> REQUIRED ACTION: Whenever a line in the records below contains "acetylglucosamine", pick it out.

> INFORMATION SUPPLIED:
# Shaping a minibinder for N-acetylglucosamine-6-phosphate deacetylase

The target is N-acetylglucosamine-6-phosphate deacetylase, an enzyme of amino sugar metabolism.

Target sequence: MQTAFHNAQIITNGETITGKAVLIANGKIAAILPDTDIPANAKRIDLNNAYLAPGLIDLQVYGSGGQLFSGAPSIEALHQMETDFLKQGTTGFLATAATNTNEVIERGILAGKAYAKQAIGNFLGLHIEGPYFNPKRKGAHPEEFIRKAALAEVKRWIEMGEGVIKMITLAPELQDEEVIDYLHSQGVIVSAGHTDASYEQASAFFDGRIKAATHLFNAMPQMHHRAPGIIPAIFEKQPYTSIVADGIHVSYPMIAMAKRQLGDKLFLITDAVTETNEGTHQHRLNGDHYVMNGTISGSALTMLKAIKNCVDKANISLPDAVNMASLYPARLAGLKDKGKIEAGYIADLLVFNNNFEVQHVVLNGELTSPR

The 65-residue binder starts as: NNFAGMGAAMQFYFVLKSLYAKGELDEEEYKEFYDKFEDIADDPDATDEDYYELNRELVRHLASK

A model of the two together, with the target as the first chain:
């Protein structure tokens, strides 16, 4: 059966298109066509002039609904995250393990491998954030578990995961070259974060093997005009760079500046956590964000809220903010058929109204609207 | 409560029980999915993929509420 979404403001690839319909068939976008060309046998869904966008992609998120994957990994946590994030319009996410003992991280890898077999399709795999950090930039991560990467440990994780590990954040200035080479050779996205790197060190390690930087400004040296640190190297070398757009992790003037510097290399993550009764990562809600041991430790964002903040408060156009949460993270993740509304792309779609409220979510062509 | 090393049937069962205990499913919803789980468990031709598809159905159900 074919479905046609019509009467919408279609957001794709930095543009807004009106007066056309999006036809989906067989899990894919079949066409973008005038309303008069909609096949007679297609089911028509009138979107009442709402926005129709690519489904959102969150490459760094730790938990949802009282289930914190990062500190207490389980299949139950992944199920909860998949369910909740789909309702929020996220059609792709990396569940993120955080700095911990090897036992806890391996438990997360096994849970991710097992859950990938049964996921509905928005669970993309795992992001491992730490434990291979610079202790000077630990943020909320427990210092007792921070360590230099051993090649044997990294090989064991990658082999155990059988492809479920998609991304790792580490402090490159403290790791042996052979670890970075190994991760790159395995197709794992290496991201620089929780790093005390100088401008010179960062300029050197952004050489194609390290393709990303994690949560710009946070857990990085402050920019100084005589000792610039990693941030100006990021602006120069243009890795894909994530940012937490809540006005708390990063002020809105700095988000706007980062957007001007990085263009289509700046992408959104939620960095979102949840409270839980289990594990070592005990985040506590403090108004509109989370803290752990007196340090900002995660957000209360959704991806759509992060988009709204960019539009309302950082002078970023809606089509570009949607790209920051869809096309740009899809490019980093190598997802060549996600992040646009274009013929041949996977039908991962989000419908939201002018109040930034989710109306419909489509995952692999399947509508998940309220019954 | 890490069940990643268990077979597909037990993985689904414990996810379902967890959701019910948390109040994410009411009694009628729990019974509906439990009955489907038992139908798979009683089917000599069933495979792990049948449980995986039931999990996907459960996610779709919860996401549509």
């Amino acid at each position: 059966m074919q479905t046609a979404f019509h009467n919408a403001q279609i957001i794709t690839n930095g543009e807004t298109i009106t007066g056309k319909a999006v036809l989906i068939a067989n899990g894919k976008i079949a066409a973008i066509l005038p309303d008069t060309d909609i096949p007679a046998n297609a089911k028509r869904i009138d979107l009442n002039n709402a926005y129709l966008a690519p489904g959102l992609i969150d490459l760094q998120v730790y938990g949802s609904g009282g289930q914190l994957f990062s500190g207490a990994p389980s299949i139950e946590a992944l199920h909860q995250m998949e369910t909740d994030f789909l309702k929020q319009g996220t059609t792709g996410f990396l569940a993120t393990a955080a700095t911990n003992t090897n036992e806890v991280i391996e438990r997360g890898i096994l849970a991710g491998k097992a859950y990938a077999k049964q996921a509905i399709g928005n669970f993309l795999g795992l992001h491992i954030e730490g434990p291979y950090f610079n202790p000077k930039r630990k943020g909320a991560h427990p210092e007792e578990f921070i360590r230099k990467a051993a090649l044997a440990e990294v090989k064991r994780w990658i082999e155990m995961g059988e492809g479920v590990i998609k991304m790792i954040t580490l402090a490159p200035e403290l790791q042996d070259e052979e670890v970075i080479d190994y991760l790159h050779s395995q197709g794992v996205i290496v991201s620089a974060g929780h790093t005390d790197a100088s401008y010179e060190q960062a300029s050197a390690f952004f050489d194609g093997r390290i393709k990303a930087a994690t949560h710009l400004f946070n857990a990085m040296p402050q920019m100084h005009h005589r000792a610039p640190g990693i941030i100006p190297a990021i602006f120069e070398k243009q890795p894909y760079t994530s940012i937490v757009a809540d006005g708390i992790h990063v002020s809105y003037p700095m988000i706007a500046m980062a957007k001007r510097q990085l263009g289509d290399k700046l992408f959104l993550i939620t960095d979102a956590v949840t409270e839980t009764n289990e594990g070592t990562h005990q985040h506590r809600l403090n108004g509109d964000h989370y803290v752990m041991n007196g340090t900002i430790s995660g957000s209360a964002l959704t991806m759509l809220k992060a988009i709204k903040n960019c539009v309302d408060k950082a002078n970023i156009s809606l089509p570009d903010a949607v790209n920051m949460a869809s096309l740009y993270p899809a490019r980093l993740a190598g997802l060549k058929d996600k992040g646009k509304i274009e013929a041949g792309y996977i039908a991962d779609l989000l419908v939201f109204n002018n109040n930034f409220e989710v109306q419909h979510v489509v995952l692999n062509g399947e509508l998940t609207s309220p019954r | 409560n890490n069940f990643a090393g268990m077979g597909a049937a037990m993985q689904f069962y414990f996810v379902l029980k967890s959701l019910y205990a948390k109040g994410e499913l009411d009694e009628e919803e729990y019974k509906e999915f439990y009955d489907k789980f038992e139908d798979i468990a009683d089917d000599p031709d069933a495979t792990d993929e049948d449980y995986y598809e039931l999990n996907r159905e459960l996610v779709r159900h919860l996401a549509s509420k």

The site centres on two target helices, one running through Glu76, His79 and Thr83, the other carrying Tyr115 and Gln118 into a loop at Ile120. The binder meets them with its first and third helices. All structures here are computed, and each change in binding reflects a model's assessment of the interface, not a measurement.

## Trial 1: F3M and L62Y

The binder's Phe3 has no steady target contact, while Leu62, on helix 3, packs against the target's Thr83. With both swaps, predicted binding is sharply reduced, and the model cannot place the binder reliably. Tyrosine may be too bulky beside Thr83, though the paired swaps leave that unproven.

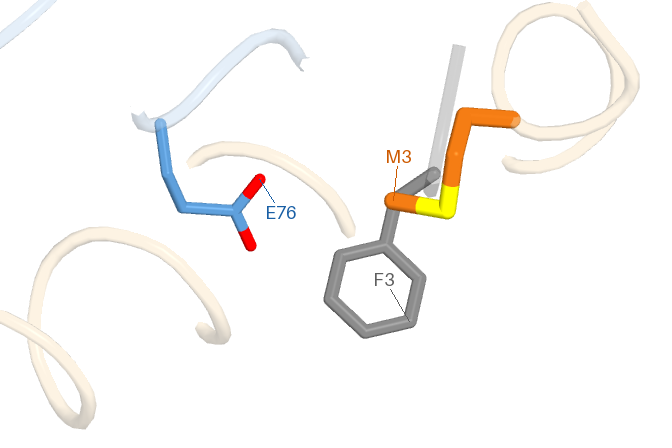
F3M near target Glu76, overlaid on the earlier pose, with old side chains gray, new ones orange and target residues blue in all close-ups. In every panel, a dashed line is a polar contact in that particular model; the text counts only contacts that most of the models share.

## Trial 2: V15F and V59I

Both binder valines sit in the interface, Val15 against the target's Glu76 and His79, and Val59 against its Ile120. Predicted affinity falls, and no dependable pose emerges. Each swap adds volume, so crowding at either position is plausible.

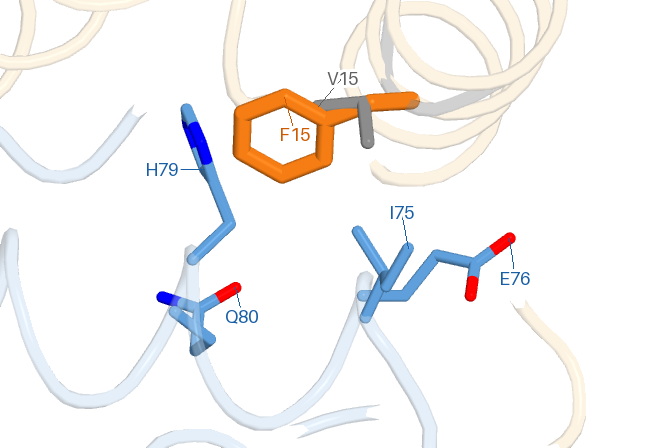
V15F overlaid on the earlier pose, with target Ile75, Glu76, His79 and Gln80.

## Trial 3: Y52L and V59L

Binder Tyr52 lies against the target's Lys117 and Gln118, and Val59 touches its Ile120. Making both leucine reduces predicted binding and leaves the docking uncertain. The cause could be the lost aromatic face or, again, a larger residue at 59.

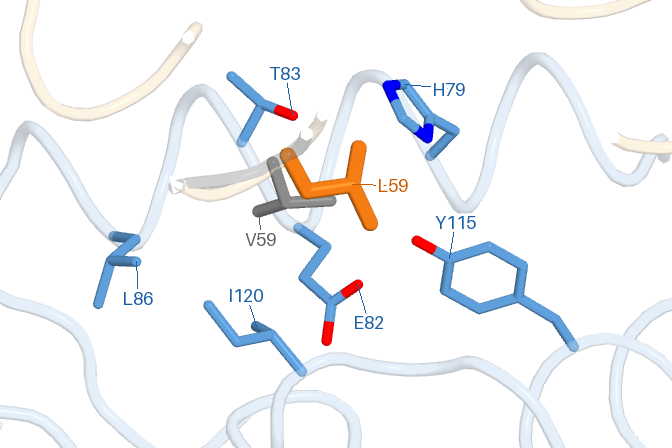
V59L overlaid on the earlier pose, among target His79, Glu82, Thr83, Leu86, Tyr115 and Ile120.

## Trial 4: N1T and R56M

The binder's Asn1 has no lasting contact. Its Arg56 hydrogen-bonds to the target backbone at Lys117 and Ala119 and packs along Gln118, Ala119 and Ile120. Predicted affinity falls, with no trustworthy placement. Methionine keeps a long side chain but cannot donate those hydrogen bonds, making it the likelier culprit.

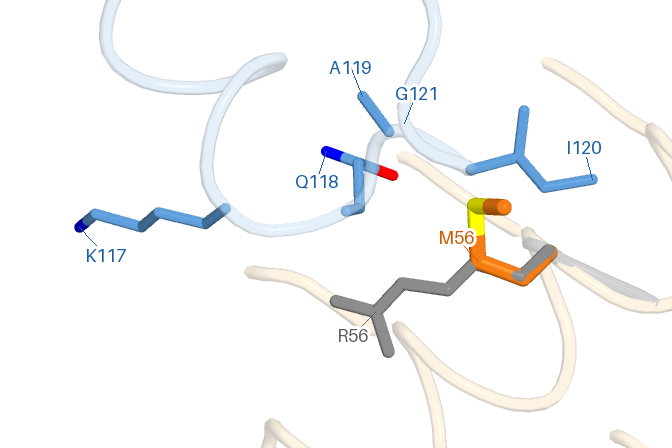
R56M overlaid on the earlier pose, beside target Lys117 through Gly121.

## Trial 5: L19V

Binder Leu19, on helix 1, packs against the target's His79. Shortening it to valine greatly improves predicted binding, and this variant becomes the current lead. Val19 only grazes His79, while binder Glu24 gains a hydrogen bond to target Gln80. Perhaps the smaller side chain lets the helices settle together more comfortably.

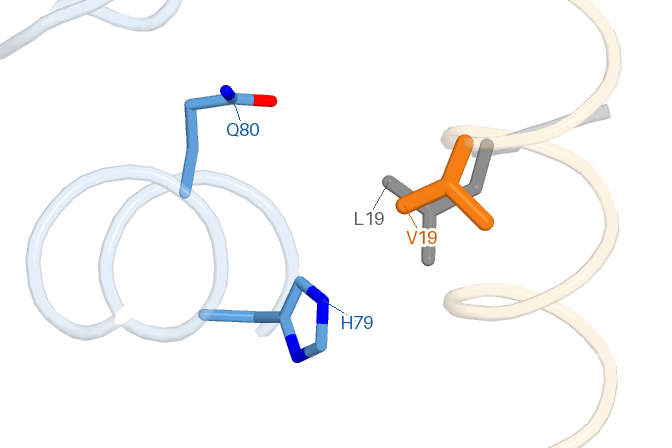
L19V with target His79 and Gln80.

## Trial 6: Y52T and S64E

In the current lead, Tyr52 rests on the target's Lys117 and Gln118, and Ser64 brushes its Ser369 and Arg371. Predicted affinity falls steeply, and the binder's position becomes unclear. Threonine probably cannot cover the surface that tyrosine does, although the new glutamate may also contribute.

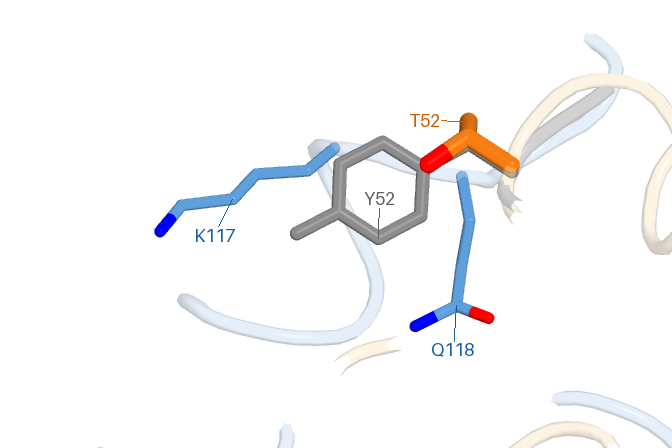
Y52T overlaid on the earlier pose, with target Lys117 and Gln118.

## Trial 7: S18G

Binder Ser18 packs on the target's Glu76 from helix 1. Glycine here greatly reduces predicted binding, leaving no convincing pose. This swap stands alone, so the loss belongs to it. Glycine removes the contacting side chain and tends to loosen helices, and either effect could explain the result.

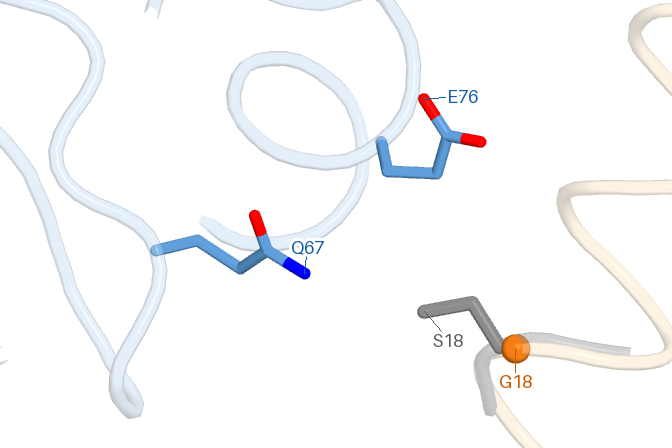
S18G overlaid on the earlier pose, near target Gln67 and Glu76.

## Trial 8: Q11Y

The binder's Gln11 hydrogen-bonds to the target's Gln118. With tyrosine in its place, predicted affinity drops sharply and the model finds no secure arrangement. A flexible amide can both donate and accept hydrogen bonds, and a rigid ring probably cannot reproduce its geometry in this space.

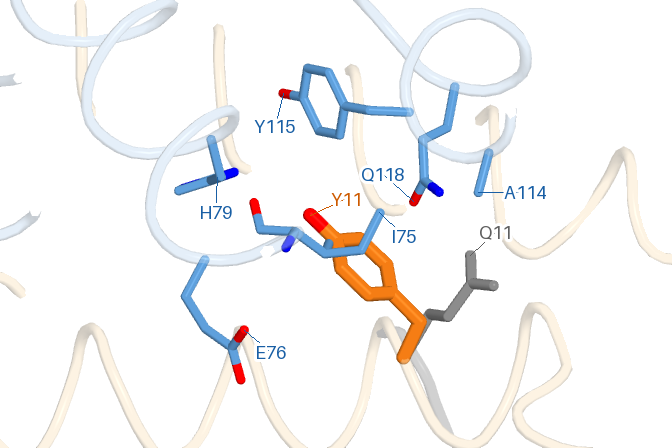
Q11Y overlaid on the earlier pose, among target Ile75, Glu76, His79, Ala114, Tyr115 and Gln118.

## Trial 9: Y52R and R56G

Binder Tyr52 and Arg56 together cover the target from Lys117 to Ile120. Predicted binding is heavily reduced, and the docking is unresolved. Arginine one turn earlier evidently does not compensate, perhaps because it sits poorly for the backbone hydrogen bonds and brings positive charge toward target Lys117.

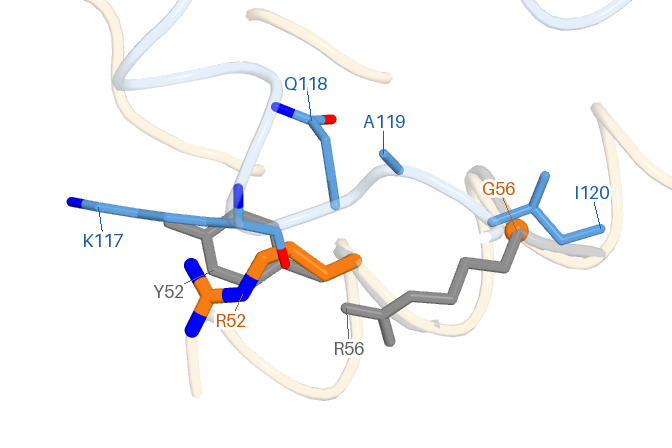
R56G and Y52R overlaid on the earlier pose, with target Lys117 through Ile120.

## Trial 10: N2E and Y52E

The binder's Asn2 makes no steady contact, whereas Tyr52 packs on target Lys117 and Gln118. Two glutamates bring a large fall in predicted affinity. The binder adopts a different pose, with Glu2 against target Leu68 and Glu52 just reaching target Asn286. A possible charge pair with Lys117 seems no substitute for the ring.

> RESPONSE TO THIS EXERCISE:
# Shaping a minibinder for N-acetylglucosamine-6-phosphate deacetylase
The target is N-acetylglucosamine-6-phosphate deacetylase, an enzyme of amino sugar metabolism.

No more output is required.